┌─ Exercise data

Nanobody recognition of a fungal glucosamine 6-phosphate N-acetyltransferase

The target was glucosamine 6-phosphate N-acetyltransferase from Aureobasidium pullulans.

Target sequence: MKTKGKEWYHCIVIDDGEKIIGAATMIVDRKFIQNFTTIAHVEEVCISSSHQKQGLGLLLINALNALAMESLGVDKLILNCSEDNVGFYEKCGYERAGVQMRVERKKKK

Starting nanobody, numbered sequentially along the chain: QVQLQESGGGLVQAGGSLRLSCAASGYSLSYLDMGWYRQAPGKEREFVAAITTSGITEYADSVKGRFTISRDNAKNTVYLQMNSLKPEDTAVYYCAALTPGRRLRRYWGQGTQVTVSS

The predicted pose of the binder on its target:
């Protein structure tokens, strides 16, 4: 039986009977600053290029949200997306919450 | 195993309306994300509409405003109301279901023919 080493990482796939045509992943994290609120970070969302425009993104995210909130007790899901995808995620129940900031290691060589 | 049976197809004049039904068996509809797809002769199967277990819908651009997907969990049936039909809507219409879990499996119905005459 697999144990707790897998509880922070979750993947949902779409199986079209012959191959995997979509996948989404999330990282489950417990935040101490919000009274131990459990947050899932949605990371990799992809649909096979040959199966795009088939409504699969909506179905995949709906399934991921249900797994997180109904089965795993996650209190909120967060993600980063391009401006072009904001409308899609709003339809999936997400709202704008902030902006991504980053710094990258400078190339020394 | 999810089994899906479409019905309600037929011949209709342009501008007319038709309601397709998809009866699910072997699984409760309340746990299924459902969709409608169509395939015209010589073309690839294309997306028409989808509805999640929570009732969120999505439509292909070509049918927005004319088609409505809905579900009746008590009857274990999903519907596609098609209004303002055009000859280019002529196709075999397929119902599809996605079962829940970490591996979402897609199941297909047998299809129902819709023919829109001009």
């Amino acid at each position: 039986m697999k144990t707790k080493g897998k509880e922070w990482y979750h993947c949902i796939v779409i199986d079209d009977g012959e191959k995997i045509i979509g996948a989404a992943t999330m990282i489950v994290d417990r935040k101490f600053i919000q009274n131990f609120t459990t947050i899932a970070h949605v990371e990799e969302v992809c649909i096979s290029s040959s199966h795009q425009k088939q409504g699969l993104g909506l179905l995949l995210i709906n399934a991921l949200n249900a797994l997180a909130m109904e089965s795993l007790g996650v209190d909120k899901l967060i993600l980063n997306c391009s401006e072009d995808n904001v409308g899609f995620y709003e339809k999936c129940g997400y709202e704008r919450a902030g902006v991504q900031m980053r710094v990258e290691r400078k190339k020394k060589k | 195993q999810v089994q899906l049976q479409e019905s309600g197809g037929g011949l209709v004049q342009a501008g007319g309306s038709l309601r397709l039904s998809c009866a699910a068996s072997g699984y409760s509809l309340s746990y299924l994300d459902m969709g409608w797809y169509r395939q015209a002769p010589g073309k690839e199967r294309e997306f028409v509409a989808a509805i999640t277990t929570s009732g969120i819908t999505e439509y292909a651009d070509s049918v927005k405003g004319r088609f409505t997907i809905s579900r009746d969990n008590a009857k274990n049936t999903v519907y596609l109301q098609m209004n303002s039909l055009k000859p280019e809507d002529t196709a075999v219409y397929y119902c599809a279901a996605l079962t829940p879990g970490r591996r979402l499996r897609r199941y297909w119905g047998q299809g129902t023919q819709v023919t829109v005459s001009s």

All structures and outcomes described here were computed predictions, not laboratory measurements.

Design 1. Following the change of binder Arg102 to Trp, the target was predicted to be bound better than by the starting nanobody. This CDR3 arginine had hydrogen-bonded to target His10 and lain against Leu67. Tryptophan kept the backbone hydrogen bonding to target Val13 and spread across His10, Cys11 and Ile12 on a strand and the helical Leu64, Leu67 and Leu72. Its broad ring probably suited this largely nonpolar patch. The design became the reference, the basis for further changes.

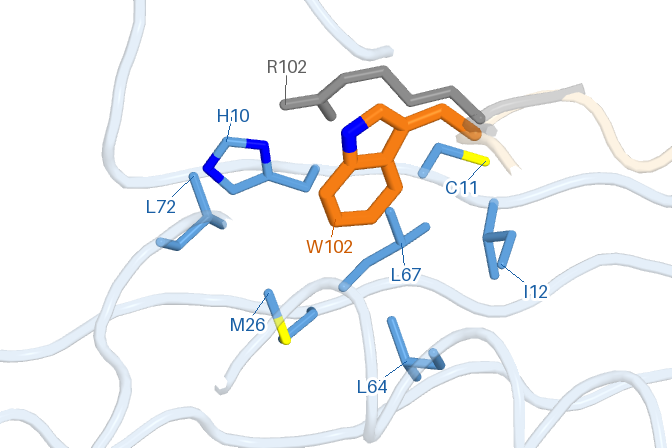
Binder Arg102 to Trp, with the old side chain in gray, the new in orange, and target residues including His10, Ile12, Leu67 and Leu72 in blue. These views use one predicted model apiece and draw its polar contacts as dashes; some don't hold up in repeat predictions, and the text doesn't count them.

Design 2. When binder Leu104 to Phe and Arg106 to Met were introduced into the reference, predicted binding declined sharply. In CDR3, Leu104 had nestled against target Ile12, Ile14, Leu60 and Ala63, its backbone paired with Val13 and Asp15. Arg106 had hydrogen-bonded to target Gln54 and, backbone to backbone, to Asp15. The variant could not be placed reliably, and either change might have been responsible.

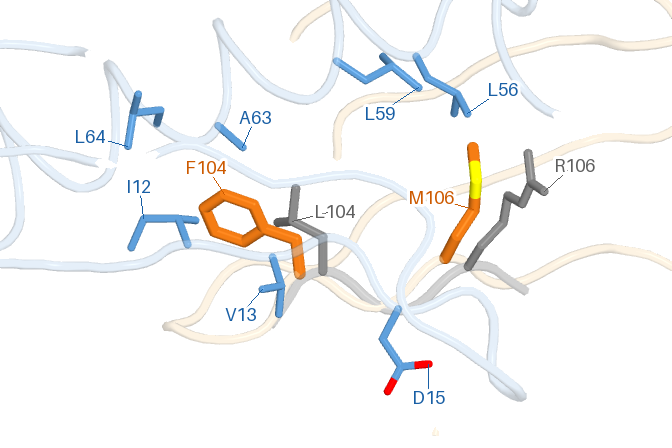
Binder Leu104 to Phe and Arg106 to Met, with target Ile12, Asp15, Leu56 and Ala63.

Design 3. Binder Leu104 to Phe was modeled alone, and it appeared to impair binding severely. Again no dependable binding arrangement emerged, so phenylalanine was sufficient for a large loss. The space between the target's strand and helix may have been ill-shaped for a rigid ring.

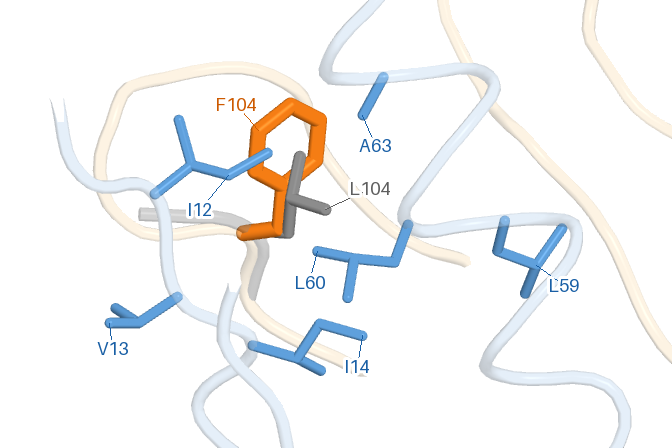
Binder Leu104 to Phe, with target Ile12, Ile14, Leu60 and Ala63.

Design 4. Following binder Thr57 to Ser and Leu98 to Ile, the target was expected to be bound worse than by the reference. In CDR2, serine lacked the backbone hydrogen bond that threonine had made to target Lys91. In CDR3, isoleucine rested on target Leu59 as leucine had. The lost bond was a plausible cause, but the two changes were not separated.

└─

*Work instructions*.
Type out the entries again without a single change, and leave the pictures out.

*Reply*.
Nanobody recognition of a fungal glucosamine 6-phosphate N-acetyltransferase

The target was glucosamine 6-phosphate N-acetyltransferase from Aureobasidium pullulans.

Target sequence: MKTKGKEWYHCIVIDDGEKIIGAATMIVDRKFIQNFTTIAHVEEVCISSSHQKQGLGLLLINALNALAMESLGVDKLILNCSEDNVGFYEKCGYERAGVQMRVERKKKK

Starting nanobody, numbered sequentially along the chain: QVQLQESGGGLVQAGGSLRLSCAASGYSLSYLDMGWYRQAPGKEREFVAAITTSGITEYADSVKGRFTISRDNAKNTVYLQMNSLKPEDTAVYYCAALTPGRRLRRYWGQGTQVTVSS

The predicted pose of the binder on its target:
């Protein structure tokens, strides 16, 4: 039986009977600053290029949200997306919450 | 195993309306994300509409405003109301279901023919 080493990482796939045509992943994290609120970070969302425009993104995210909130007790899901995808995620129940900031290691060589 | 049976197809004049039904068996509809797809002769199967277990819908651009997907969990049936039909809507219409879990499996119905005459 697999144990707790897998509880922070979750993947949902779409199986079209012959191959995997979509996948989404999330990282489950417990935040101490919000009274131990459990947050899932949605990371990799992809649909096979040959199966795009088939409504699969909506179905995949709906399934991921249900797994997180109904089965795993996650209190909120967060993600980063391009401006072009904001409308899609709003339809999936997400709202704008902030902006991504980053710094990258400078190339020394 | 999810089994899906479409019905309600037929011949209709342009501008007319038709309601397709998809009866699910072997699984409760309340746990299924459902969709409608169509395939015209010589073309690839294309997306028409989808509805999640929570009732969120999505439509292909070509049918927005004319088609409505809905579900009746008590009857274990999903519907596609098609209004303002055009000859280019002529196709075999397929119902599809996605079962829940970490591996979402897609199941297909047998299809129902819709023919829109001009």
């Amino acid at each position: 039986m697999k144990t707790k080493g897998k509880e922070w990482y979750h993947c949902i796939v779409i199986d079209d009977g012959e191959k995997i045509i979509g996948a989404a992943t999330m990282i489950v994290d417990r935040k101490f600053i919000q009274n131990f609120t459990t947050i899932a970070h949605v990371e990799e969302v992809c649909i096979s290029s040959s199966h795009q425009k088939q409504g699969l993104g909506l179905l995949l995210i709906n399934a991921l949200n249900a797994l997180a909130m109904e089965s795993l007790g996650v209190d909120k899901l967060i993600l980063n997306c391009s401006e072009d995808n904001v409308g899609f995620y709003e339809k999936c129940g997400y709202e704008r919450a902030g902006v991504q900031m980053r710094v990258e290691r400078k190339k020394k060589k | 195993q999810v089994q899906l049976q479409e019905s309600g197809g037929g011949l209709v004049q342009a501008g007319g309306s038709l309601r397709l039904s998809c009866a699910a068996s072997g699984y409760s509809l309340s746990y299924l994300d459902m969709g409608w797809y169509r395939q015209a002769p010589g073309k690839e199967r294309e997306f028409v509409a989808a509805i999640t277990t929570s009732g969120i819908t999505e439509y292909a651009d070509s049918v927005k405003g004319r088609f409505t997907i809905s579900r009746d969990n008590a009857k274990n049936t999903v519907y596609l109301q098609m209004n303002s039909l055009k000859p280019e809507d002529t196709a075999v219409y397929y119902c599809a279901a996605l079962t829940p879990g970490r591996r979402l499996r897609r199941y297909w119905g047998q299809g129902t023919q819709v023919t829109v005459s001009s």

All structures and outcomes described here were computed predictions, not laboratory measurements.

Design 1. Following the change of binder Arg102 to Trp, the target was predicted to be bound better than by the starting nanobody. This CDR3 arginine had hydrogen-bonded to target His10 and lain against Leu67. Tryptophan kept the backbone hydrogen bonding to target Val13 and spread across His10, Cys11 and Ile12 on a strand and the helical Leu64, Leu67 and Leu72. Its broad ring probably suited this largely nonpolar patch. The design became the reference, the basis for further changes.

Binder Arg102 to Trp, with the old side chain in gray, the new in orange, and target residues including His10, Ile12, Leu67 and Leu72 in blue. These views use one predicted model apiece and draw its polar contacts as dashes; some don't hold up in repeat predictions, and the text doesn't count them.

Design 2. When binder Leu104 to Phe and Arg106 to Met were introduced into the reference, predicted binding declined sharply. In CDR3, Leu104 had nestled against target Ile12, Ile14, Leu60 and Ala63, its backbone paired with Val13 and Asp15. Arg106 had hydrogen-bonded to target Gln54 and, backbone to backbone, to Asp15. The variant could not be placed reliably, and either change might have been responsible.

Binder Leu104 to Phe and Arg106 to Met, with target Ile12, Asp15, Leu56 and Ala63.

Design 3. Binder Leu104 to Phe was modeled alone, and it appeared to impair binding severely. Again no dependable binding arrangement emerged, so phenylalanine was sufficient for a large loss. The space between the target's strand and helix may have been ill-shaped for a rigid ring.

Binder Leu104 to Phe, with target Ile12, Ile14, Leu60 and Ala63.

Design 4. Following binder Thr57 to Ser and Leu98 to Ile, the target was expected to be bound worse than by the reference. In CDR2, serine lacked the backbone hydrogen bond that threonine had made to target Lys91. In CDR3, isoleucine rested on target Leu59 as leucine had. The lost bond was a plausible cause, but the two changes were not separated.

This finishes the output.